The bacterium was chosen after earlier animal trials suggested it produced anxiety-fighting responses. Last year a team of researchers at the University of Colorado Boulder found that injecting beneficial bacteria into mice helped them become more resilient to the stress of residing with much larger, aggressive mice. In that study the scientists injected healthy mice with a heat-killed preparation of Mycobacterium vaccae—which, like L. reuteri, acts like a drug, modulating the mouse’s immune system. (The two microbes are cousins and share a common ancestor.) The injected mice exhibited less anxiety or fearlike behaviors, and behaved more proactively around their aggressors than did those in a control group, which had to make do without the shots.

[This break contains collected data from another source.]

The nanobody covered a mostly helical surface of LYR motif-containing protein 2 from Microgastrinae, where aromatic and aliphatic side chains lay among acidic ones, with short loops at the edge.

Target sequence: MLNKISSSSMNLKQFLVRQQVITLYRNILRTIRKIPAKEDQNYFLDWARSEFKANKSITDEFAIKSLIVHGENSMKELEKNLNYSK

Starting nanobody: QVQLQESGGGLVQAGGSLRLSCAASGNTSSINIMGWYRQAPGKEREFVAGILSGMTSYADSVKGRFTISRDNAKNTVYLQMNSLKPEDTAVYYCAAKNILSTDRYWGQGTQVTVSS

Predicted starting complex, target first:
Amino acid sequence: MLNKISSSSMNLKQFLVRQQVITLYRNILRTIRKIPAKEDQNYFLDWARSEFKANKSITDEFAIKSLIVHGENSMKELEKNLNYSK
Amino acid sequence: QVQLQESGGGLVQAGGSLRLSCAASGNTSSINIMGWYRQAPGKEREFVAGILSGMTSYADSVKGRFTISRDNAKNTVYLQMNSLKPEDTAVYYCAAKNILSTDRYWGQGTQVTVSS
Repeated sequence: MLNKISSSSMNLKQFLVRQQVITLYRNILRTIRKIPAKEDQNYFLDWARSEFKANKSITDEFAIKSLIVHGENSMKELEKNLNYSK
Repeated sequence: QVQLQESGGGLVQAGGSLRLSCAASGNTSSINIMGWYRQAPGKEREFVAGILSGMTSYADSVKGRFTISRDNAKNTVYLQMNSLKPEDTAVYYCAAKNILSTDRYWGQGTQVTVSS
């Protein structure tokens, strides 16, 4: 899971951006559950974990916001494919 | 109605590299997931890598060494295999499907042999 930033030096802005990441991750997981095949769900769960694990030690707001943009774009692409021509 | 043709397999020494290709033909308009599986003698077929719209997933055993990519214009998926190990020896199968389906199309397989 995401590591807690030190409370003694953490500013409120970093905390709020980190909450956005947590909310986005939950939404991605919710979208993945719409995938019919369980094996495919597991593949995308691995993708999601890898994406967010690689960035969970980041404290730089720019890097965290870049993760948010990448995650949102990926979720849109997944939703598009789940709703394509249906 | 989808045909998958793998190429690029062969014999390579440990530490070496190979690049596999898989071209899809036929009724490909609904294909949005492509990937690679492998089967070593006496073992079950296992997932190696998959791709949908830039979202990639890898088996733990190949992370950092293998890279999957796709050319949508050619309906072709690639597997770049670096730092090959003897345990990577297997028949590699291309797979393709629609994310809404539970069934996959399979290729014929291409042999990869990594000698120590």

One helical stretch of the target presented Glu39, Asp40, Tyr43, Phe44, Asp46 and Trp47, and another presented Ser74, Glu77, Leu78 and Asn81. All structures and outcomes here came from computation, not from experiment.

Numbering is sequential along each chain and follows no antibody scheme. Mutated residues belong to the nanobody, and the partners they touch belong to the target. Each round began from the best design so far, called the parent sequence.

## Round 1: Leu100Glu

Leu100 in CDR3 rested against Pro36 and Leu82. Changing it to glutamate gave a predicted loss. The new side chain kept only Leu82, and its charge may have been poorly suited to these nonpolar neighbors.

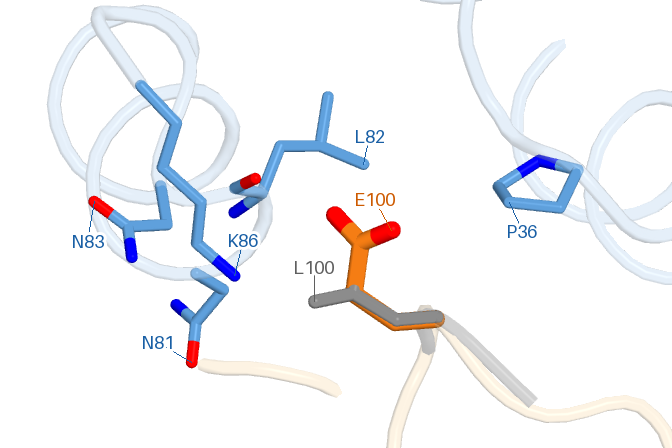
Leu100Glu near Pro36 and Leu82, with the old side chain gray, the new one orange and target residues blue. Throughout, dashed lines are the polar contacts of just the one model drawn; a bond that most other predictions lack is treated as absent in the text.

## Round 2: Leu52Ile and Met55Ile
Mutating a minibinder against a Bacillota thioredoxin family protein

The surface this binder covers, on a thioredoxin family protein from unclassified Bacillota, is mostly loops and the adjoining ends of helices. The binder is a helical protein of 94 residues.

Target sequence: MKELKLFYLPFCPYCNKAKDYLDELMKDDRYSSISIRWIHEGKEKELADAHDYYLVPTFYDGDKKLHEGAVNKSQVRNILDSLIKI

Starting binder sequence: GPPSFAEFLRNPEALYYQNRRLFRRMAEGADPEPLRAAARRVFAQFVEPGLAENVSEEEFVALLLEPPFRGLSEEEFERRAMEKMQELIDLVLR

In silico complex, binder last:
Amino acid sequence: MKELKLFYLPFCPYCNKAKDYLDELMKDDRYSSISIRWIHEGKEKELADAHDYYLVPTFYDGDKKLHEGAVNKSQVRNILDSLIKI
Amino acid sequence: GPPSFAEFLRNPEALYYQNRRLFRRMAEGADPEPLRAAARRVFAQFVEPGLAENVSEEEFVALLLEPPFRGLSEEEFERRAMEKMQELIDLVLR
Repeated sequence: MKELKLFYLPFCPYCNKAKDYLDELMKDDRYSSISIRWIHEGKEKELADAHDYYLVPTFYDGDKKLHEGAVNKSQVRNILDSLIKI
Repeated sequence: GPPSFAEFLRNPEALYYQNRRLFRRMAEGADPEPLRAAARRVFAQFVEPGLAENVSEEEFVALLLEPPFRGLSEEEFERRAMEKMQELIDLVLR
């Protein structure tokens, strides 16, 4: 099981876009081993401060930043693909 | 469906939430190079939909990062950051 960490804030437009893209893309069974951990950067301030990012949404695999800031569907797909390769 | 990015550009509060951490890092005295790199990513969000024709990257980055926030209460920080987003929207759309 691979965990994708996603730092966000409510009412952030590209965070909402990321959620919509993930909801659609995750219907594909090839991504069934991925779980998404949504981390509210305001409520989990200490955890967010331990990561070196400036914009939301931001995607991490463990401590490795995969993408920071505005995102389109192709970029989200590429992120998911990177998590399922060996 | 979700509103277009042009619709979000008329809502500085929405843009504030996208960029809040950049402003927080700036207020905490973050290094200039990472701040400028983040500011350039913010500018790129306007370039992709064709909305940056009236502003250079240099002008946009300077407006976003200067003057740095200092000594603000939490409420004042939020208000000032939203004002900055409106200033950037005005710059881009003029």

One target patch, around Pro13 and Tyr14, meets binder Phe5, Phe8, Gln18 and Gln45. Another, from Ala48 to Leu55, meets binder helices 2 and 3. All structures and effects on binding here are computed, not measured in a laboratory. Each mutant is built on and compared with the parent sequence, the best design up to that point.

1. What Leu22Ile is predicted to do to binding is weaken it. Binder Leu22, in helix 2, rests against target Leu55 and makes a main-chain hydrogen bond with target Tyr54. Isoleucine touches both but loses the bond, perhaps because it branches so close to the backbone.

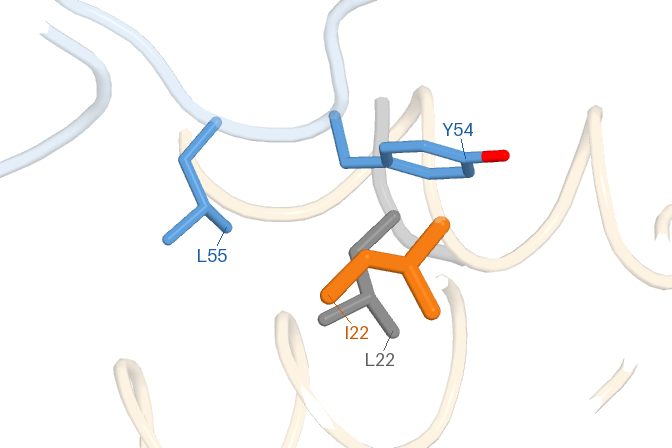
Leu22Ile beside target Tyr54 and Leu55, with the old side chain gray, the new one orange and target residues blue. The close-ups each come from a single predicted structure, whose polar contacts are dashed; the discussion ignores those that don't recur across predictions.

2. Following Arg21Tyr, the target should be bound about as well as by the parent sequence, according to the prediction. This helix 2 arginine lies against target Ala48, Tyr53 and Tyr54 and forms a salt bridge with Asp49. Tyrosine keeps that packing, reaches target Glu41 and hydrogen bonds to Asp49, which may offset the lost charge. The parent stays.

The vaccinated mice’s amplified calm made sense biochemically: The researchers discovered that the gut-altered mice also had more Tph2, an enzyme involved in the biosynthesis of the calming neurotransmitter serotonin, in the brain. The bacterial brew provided another benefit in the gut as well: Biopsies showed the injected mice were 50 percent less likely to suffer stress-induced colitis, as measured by cellular damage to the colon; and they had less system-wide inflammation. That study was hailed as a major breakthrough and named among the top 10 advancements and breakthroughs of 2016 by the nation’s leading nongovernmental funder of mental health research, the Brain and Behavior Research Foundation. “There is a growing recognition that the microbiome can impact health in general and, more specifically, mental health,” clinician Jeffrey Borenstein, the organization’s president, said in a statement about the research. The mouse work “can potentially be a game changer in our understanding of this, and ultimately lead to new treatments,” he added.

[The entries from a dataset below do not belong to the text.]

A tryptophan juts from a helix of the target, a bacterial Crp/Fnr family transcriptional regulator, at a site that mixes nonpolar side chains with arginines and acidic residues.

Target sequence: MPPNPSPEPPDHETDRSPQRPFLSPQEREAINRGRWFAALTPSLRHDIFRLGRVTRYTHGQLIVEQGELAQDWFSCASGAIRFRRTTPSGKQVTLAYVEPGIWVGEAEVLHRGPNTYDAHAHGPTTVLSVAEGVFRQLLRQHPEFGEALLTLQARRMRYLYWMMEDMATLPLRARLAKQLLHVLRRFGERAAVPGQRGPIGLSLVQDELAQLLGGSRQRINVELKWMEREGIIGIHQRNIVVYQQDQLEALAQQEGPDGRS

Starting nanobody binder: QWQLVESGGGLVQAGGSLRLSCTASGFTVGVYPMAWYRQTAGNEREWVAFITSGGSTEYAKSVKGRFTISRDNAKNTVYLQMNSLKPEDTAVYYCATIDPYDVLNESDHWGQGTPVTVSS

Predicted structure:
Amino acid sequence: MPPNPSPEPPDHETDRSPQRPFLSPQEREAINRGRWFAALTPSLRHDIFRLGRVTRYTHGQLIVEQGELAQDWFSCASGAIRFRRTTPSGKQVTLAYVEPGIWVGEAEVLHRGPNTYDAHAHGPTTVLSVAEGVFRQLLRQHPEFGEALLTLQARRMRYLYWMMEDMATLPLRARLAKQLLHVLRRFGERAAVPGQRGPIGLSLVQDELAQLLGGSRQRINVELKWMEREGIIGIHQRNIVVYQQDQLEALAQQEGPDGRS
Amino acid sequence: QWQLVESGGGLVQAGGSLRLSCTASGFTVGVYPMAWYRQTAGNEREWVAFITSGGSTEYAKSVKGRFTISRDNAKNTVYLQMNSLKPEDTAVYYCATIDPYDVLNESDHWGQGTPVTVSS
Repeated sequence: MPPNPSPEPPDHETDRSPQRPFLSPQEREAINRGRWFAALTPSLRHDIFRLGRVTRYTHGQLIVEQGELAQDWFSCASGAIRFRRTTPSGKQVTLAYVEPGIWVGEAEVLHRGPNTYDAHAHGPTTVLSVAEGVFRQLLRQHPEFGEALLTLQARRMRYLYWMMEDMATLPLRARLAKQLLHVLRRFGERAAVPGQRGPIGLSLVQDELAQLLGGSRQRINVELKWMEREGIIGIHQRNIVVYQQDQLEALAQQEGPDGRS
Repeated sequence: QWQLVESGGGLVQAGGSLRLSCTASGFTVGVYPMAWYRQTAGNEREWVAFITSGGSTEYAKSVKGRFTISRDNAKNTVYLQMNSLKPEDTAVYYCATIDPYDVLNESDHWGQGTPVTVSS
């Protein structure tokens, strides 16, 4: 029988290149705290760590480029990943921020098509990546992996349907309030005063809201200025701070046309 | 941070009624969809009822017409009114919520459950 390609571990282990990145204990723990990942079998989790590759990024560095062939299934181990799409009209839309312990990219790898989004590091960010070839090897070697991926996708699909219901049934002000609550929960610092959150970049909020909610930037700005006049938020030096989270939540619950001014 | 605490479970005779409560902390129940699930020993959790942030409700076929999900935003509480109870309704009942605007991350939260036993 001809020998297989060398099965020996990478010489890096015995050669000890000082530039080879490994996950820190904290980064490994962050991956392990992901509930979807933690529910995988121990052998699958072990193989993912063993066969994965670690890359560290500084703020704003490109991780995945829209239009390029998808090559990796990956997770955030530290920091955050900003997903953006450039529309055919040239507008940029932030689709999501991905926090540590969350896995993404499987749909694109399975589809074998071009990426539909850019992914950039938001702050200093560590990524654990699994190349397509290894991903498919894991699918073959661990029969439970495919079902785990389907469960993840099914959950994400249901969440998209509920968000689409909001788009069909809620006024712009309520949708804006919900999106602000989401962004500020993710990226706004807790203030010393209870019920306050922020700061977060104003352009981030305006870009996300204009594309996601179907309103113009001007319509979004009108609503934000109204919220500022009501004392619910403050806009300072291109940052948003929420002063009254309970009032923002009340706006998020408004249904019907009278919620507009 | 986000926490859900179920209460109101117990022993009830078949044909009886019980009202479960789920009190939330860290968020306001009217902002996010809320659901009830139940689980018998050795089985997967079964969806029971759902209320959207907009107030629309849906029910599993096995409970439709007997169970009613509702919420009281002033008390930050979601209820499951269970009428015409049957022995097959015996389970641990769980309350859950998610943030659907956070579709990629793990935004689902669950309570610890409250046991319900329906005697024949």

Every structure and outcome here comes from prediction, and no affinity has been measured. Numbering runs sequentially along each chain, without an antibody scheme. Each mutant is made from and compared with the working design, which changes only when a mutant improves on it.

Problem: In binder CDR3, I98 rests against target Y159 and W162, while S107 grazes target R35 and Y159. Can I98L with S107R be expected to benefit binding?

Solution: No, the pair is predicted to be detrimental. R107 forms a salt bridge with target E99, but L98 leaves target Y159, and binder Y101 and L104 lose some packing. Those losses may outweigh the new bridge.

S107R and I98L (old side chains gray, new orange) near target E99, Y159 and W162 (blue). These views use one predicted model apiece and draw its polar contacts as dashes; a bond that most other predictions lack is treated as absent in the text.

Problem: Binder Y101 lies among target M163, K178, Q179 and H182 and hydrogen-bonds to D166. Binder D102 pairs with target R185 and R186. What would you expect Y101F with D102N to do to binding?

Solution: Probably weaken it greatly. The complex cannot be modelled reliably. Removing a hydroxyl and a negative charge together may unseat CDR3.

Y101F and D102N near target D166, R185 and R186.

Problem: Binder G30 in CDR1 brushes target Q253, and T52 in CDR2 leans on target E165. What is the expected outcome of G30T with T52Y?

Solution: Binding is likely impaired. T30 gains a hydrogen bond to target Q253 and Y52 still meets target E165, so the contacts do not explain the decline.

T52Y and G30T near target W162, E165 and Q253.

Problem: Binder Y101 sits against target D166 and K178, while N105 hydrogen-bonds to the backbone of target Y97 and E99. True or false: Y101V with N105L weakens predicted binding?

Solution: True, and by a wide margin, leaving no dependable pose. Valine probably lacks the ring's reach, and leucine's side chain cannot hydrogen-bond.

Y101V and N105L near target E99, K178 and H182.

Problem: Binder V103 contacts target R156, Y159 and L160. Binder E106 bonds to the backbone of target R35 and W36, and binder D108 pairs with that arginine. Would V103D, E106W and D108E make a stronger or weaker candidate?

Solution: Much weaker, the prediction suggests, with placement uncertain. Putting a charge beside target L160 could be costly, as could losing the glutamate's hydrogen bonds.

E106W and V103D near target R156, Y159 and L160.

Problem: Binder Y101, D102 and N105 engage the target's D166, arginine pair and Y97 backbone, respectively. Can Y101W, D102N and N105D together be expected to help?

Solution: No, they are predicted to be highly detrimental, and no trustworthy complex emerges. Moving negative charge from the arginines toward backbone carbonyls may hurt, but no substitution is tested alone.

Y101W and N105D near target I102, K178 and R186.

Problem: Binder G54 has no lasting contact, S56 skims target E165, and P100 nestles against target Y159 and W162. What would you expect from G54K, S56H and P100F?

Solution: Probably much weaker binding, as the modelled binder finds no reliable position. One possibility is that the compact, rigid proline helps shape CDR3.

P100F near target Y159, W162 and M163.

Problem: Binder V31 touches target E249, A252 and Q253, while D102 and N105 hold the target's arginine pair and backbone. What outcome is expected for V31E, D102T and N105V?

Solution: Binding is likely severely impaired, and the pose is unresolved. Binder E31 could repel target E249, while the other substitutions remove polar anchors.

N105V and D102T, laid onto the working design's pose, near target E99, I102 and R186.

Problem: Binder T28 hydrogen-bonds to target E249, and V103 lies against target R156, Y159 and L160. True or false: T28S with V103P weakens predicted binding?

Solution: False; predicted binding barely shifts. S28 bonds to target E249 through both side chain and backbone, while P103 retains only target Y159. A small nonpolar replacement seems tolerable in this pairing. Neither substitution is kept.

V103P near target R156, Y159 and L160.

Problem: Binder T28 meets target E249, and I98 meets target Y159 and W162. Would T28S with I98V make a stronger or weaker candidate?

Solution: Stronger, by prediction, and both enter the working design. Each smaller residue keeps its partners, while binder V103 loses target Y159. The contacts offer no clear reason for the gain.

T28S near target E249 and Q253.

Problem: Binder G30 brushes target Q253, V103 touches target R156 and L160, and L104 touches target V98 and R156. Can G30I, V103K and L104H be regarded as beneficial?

“Our study in PNAS showed we can prevent a PTSD-like syndrome in mice,” says Christopher Lowry, a professor in the Department of Integrative Physiology at C.U.–Boulder, who headed up the study on mice that demonstrated M. vaccae’s effects on stress resilience. Lowry’s results were also consistent with earlier evidence about the powers of M. vaccae bacteria: Previous work established that M. vaccae increases serotonin in the prefrontal cortex, an area of the brain that modulates anxiety. (The researchers are not using M. vaccae in humans because it is not yet approved for human use whereas L. reuteri works along the same immune-regulating pathway and could be tapped without needing further regulatory approvals.)

Answers from Poop

The human trials with L. reuteri began in August 2016 at the Denver VA Hospital, headed up by Lowry and Lisa Brenner, a psychiatry professor at the University of Colorado Denver School of Medicine. In addition to asking veterans to down a daily allotment of bacteria or placebo—the volunteers are unaware of which substance they are taking—each participant has been asked to keep a diary of gastrointestinal symptoms for about two weeks, and submit to stool tests. Participants then return for further blood tests covering various biomarkers of inflammation and gut permeability. Then, after eight weeks, the veterans are subjected to stress testing like the mice.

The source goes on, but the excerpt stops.